I'd pay good money to see Richard Gariott do a remake of the original Ultima, spaceships and time machines included.

This is also good reading: http://www.it-he.org/ultima7.htm

harrisben wrote:
Dysplastic wrote:

I think I had the misfortune of catching this one too young. I remember playing it and being intrigued, but ultimately overwhelmed by the openness and the degree of options. I was still coming off King's Quest and Quest for Glory, so it was like being thrown into the deep end. I gave up on it - only to go on to love relatively open-world RPGs like Betrayal at Krondor, Fallout, and Oblivion.

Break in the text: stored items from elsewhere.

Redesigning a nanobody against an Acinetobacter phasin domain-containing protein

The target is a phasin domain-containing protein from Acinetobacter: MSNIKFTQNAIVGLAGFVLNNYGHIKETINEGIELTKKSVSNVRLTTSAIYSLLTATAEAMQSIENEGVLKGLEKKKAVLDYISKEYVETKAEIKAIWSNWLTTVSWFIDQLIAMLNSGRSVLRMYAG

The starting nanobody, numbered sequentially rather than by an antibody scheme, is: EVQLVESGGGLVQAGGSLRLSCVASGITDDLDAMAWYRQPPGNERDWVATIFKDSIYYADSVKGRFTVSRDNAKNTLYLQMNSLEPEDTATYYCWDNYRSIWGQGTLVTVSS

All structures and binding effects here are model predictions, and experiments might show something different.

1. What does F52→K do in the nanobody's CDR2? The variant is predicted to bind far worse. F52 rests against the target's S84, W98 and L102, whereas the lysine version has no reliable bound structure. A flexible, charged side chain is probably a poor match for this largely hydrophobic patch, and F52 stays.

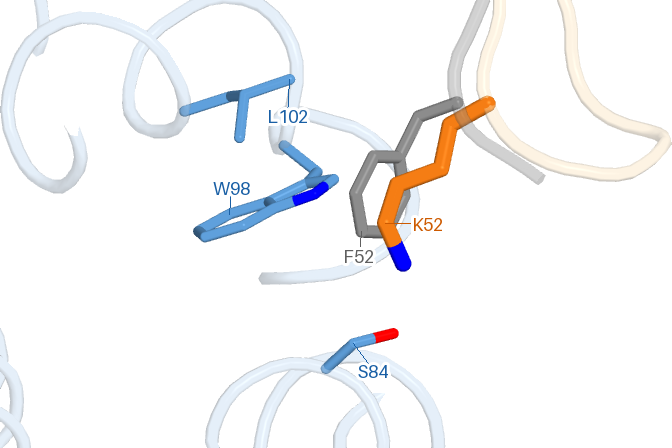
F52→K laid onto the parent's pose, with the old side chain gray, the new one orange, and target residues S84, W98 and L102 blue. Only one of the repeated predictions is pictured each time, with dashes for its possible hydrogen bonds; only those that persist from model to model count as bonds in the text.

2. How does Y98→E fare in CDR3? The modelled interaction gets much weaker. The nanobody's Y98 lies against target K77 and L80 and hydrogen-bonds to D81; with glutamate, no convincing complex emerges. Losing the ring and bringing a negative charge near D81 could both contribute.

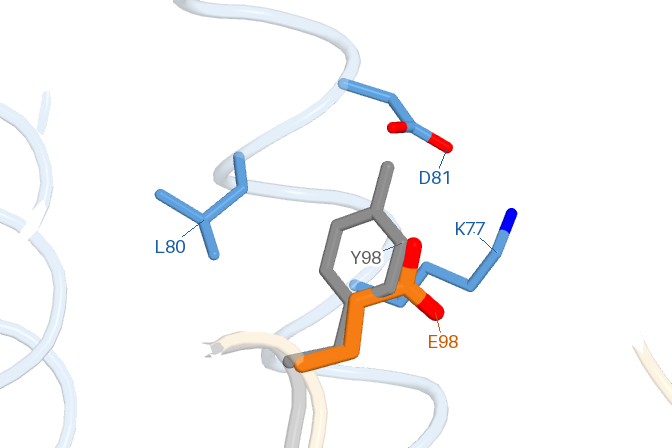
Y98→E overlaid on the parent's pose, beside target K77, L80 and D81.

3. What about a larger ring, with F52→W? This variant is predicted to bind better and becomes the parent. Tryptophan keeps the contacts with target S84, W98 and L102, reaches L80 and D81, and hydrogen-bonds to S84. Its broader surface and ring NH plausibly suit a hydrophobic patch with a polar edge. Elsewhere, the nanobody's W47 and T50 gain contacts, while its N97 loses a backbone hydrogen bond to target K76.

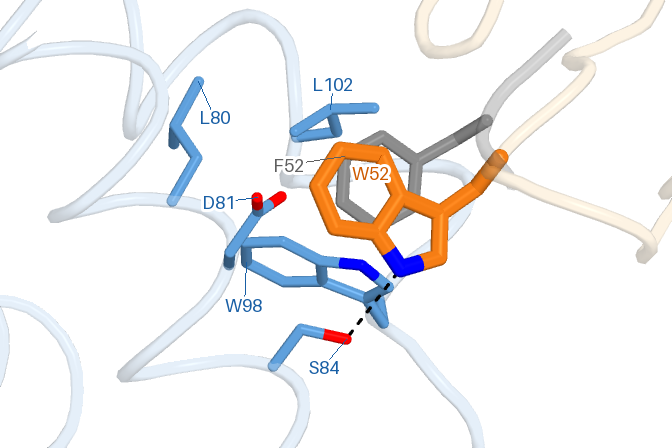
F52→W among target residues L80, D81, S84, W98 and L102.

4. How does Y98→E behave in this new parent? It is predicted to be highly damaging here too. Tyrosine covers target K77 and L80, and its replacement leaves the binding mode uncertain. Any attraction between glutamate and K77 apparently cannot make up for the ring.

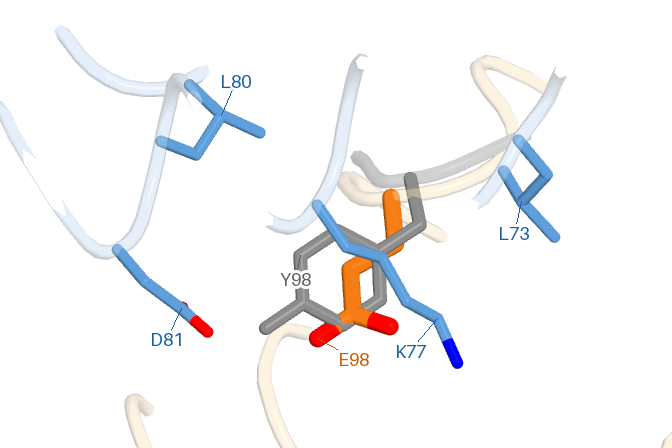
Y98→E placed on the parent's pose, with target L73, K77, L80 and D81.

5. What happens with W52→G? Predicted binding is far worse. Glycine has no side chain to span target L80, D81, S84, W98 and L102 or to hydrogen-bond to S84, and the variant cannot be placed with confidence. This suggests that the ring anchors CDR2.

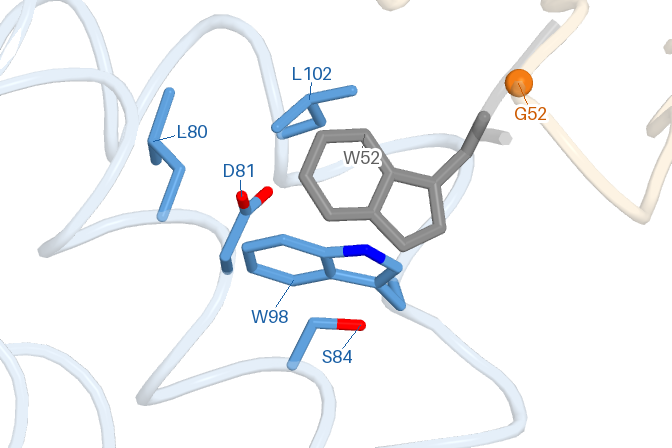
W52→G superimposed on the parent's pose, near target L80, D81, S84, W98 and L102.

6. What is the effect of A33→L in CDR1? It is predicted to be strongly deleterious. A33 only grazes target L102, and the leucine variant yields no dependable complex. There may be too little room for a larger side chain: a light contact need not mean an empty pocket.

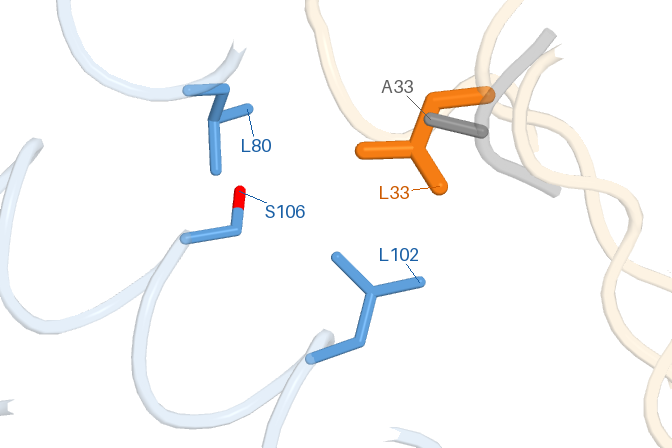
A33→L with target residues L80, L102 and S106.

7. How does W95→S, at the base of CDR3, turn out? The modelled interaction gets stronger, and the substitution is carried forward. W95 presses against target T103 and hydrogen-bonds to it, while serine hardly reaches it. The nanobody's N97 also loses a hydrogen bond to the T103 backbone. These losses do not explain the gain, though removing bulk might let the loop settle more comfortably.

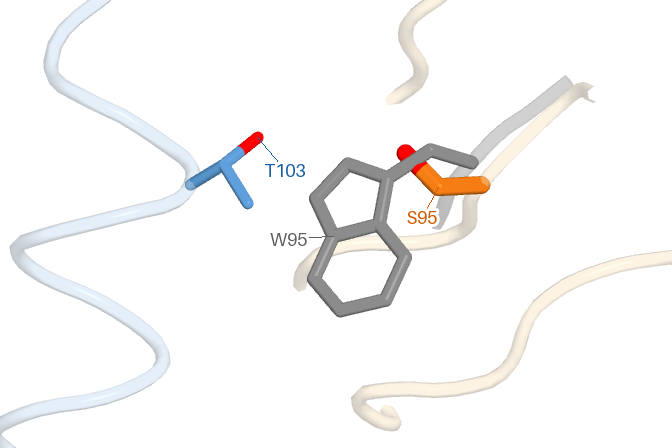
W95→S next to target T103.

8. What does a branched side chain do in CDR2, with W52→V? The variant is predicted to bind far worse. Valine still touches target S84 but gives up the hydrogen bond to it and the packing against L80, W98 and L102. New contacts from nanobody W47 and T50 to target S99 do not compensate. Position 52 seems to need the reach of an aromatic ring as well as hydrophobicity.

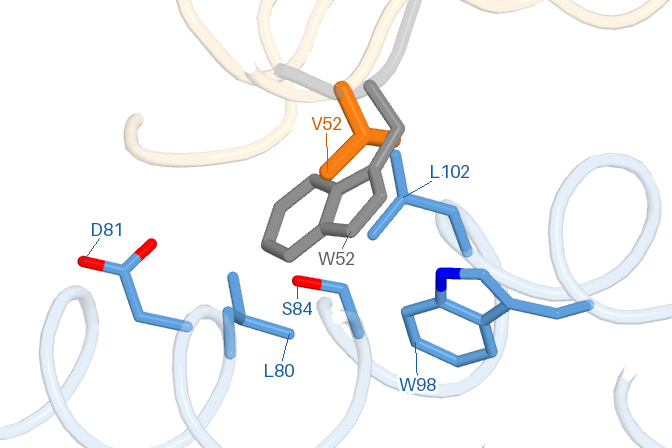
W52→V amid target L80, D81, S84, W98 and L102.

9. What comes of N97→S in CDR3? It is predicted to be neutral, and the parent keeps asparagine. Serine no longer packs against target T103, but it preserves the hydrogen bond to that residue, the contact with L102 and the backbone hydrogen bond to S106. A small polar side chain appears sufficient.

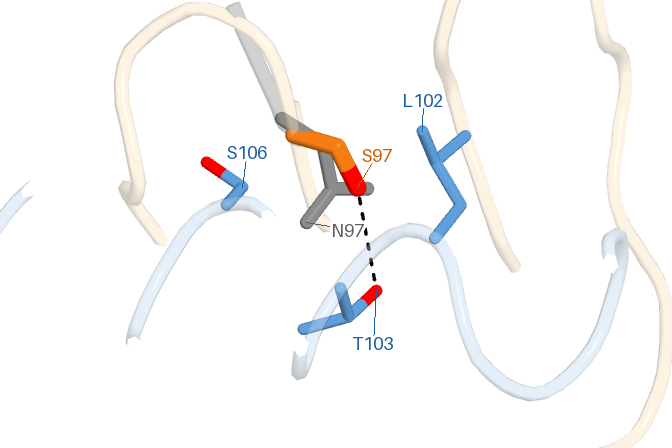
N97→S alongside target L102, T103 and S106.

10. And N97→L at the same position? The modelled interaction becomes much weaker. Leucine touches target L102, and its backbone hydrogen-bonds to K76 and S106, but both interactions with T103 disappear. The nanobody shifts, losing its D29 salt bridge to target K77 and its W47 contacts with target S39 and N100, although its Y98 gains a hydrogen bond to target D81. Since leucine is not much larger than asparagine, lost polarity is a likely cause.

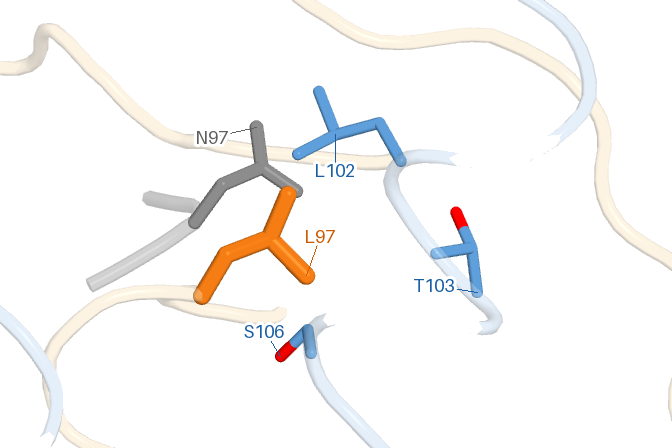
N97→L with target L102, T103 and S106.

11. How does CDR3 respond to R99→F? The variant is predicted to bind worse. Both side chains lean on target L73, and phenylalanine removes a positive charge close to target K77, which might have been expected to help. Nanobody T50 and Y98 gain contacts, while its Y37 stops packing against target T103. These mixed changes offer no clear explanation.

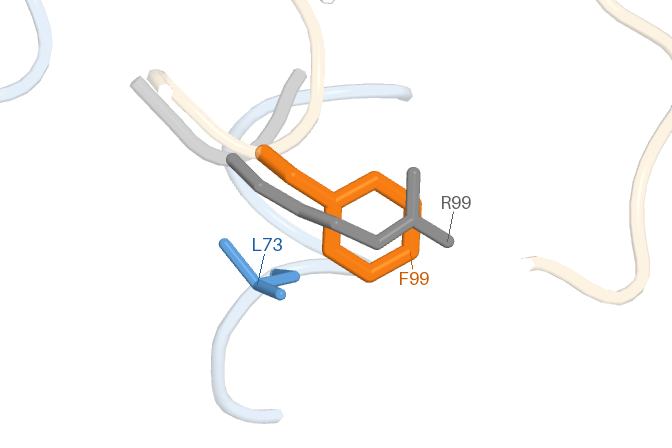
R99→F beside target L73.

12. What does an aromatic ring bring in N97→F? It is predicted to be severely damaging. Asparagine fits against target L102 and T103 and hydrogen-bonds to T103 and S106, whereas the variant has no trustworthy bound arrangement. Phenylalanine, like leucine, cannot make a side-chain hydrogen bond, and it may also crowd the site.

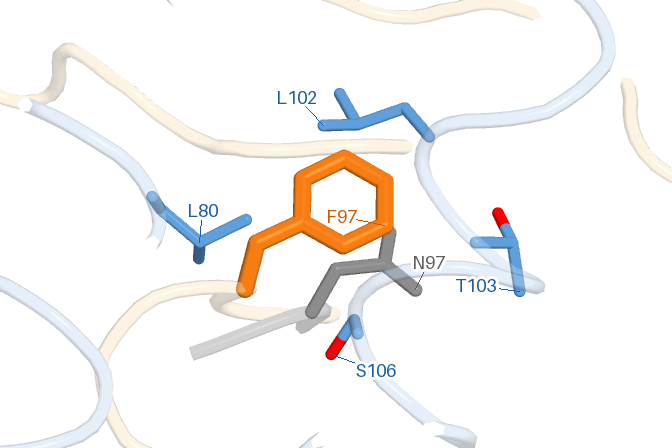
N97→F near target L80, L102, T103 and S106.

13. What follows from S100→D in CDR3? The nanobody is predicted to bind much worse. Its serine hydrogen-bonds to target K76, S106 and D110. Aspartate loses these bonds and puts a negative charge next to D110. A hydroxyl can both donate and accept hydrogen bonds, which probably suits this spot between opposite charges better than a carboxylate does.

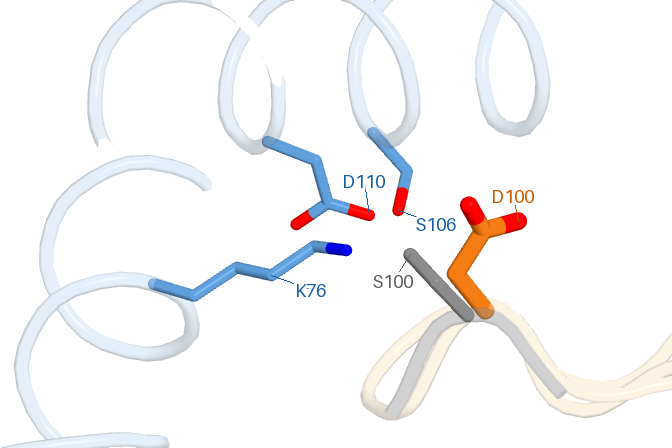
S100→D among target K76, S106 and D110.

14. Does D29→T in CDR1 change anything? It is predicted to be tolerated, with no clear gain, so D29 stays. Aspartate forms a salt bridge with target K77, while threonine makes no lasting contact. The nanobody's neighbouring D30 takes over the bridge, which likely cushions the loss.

I experienced exactly the same thing with this game and others like it when it came to the openness of the world, ie I was overwhelmed. Unlike you however, I have never gotten used to it and such games continue to overwhelm me. Every game you listed is on a long list of games that I started but never got into because they were too overwhelming for my puny brain. I need my hand held throughout the entire process and am proud of it.

Being the hypocrite I am means I also happen to think World of Warcraft is the best thing since thinly sliced cabbage.

I too was too young. Ultima 8 was my first introduction to the series. I vaguely remember a stack of 12+ floppy disks and 5 or so more for a voice pack. The intro video, starting characters and taking random stuff from places was about as far as I got.

Yoyoson wrote:

This is also good reading: http://www.it-he.org/ultima7.htm

Great link.. really shows how advanced U7 was in terms of open gameplay.